In summary, Beziaud et al. delineated a new mechanism through which suboptimal anticancer immune responses as elicited by partially efficient (immuno)therapeutic regimens may select for aggressive cancer (stem) cell clones in support of rapid disease progression and therapeutic failure. Whether these findings are related to hyperprogression, i.e., the impressively rapid progression of a few patients with cancer treated with ICIs [10], remains to be formally assessed. Despite these and other unknowns, the recent data by Beziaud et al. raise the intriguing possibility that the detrimental effects of indolent type I IFN signaling on tumor progression and sensitivity to treatment [5, 6] may involve, at least in part, IFNγ-dependent immunoediting and the resulting selection of aggressive CSCs (Fig. 1). Additional work is needed to elucidate this possibility.

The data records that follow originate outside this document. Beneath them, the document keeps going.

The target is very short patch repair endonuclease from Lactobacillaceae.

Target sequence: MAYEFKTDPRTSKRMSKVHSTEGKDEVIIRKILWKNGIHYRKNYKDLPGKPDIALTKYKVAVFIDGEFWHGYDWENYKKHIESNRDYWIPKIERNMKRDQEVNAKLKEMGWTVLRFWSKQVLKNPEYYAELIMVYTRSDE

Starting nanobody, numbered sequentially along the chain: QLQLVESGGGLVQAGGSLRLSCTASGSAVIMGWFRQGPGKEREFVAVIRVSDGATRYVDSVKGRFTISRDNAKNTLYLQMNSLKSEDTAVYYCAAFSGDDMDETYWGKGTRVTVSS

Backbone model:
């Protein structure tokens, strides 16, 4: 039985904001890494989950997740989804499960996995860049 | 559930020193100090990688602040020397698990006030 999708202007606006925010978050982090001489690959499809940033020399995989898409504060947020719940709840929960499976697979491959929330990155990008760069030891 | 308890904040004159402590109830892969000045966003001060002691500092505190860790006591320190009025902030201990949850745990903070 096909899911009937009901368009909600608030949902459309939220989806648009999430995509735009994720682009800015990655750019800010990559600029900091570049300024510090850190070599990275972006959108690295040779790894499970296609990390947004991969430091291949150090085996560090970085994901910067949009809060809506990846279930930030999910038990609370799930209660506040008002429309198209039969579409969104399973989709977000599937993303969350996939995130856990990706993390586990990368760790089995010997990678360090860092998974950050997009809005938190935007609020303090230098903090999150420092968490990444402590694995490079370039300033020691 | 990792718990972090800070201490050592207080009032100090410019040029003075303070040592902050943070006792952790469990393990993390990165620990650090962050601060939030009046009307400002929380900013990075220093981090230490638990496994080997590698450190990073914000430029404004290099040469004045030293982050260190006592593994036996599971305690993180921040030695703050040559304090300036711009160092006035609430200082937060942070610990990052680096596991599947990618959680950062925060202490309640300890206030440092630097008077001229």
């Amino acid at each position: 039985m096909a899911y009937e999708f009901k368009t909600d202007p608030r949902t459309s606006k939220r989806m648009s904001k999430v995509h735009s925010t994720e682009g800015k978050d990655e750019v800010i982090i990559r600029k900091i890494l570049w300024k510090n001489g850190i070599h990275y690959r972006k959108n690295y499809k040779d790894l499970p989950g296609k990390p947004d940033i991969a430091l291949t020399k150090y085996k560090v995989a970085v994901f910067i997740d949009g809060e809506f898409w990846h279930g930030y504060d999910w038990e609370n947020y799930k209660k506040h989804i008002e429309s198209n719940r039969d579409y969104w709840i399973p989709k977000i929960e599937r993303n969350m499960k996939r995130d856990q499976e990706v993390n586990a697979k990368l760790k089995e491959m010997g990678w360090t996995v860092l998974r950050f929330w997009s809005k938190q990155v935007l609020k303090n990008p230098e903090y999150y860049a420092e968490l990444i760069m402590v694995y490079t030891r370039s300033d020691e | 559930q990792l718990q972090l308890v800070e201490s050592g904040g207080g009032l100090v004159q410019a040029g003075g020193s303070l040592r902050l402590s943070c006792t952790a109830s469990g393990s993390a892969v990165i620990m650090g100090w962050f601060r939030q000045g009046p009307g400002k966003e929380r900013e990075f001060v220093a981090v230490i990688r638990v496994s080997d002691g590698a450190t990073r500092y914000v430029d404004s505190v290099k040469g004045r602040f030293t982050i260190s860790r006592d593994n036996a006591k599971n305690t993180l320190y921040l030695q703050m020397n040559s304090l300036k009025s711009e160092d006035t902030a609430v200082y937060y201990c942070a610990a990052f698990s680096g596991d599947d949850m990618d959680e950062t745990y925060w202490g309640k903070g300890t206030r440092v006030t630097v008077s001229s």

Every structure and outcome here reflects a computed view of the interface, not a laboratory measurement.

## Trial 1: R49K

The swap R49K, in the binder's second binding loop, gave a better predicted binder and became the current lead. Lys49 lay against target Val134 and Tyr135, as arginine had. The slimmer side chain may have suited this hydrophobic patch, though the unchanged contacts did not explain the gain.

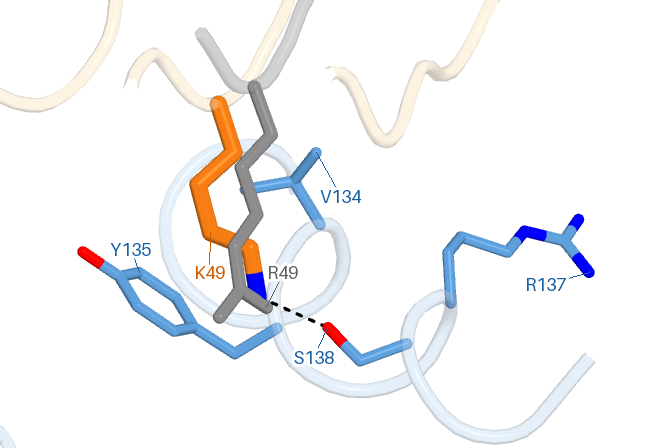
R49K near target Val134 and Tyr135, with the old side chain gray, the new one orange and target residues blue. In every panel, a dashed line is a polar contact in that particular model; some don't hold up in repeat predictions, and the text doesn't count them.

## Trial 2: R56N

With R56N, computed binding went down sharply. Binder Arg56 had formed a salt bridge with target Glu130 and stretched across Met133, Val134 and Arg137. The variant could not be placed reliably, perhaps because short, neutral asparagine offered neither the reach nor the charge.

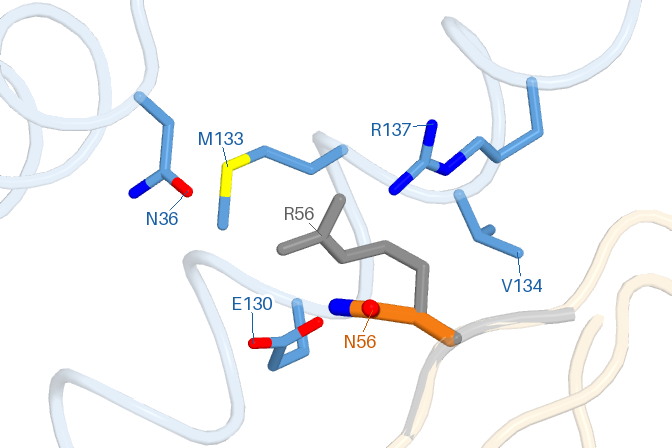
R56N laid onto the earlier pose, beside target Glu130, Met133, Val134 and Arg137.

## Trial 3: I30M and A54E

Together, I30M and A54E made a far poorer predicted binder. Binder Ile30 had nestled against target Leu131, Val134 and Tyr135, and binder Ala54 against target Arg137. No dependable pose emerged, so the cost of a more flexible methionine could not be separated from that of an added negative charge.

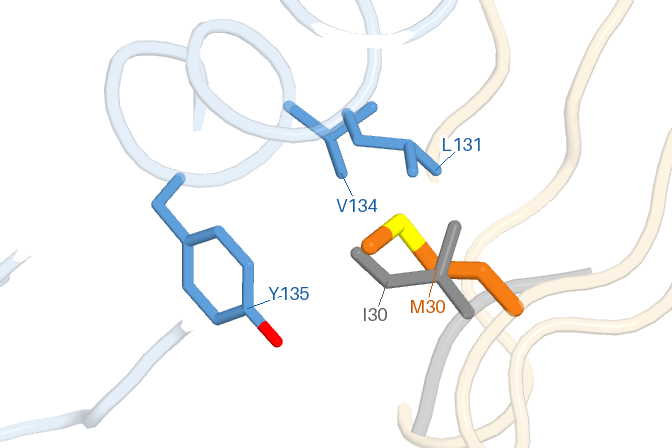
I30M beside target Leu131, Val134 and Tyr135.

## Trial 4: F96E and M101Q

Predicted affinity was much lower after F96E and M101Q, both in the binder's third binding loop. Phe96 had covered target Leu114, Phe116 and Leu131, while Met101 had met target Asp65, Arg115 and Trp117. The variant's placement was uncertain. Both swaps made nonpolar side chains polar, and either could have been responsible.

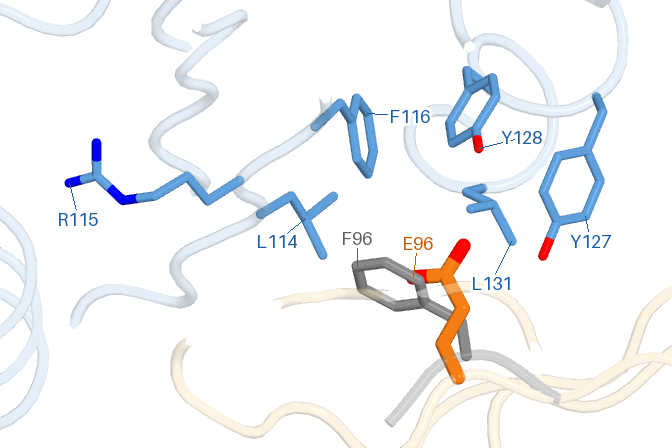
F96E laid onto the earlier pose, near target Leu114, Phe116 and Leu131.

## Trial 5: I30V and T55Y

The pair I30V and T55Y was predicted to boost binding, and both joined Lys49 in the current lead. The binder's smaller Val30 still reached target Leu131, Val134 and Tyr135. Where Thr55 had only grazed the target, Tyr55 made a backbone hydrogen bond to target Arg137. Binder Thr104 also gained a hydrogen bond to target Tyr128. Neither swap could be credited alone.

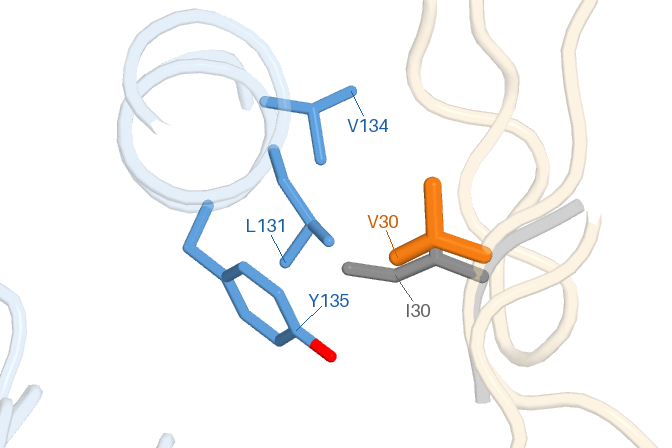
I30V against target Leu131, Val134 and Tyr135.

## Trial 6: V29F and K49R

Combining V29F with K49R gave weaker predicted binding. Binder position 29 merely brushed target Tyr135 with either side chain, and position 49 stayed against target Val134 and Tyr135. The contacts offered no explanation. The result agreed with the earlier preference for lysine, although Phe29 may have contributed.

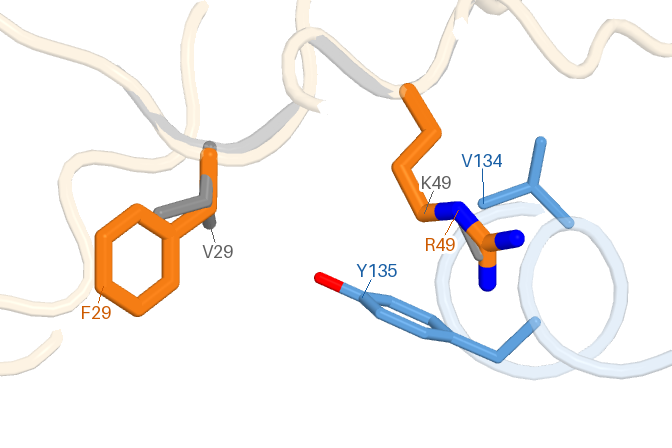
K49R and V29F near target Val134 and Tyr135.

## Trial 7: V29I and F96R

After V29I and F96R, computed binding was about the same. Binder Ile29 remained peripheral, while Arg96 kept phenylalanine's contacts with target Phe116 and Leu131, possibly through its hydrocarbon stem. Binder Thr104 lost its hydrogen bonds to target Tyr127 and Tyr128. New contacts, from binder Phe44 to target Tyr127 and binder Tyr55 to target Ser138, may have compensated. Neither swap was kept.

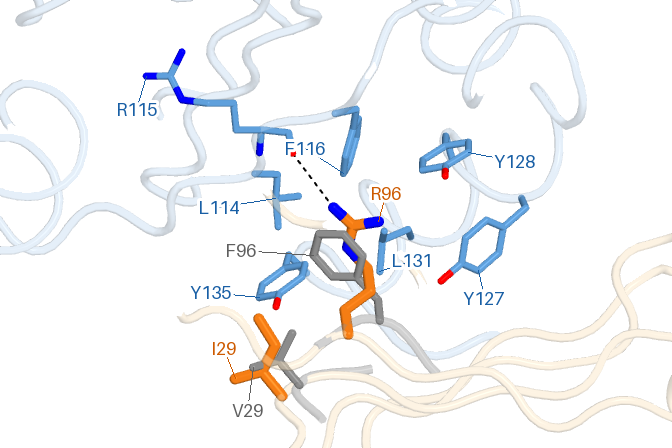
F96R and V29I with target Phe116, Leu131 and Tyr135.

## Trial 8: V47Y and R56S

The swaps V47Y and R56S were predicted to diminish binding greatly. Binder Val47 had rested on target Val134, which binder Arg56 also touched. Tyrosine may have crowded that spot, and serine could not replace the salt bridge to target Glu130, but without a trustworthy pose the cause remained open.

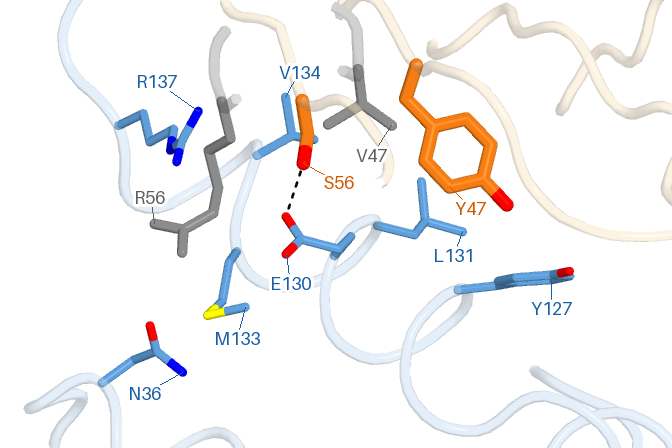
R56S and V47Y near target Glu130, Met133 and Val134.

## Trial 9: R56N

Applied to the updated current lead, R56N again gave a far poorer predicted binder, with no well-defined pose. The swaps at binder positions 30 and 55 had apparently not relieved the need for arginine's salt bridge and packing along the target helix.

Fig. 1: Detrimental effects of immunoediting on cancer stemness, tumor progression and resistance to therapy.

Potent type I interferon (IFN) responses as driven by some (immuno)therapeutics appear to elicit robust CD8⁺ cytotoxic T lymphocyte (CTL) activity coupled with the abundant secretion of interferon gamma (IFNG, best known as IFNγ) and ultimately conducive to immunological tumor eradication (A). On the contrary, suboptimal type I IFN and/or IFNG signaling drive immunoediting in the tumor microenvironment (TME) in support of the selection of pre-existing—and/or generation of novel—cancer stem cells (CSCs), ultimately favoring accelerated disease progression in the context of (immuno)therapy resistance. At least in some settings, branched chain amino acid transaminase 1 (BCAT1) inhibition may limit CSC accumulation as driven by suboptimal type I IFN and/or IFNG signaling, thus restoring successful anticancer immunosurveillance (B). DC dendritic cell.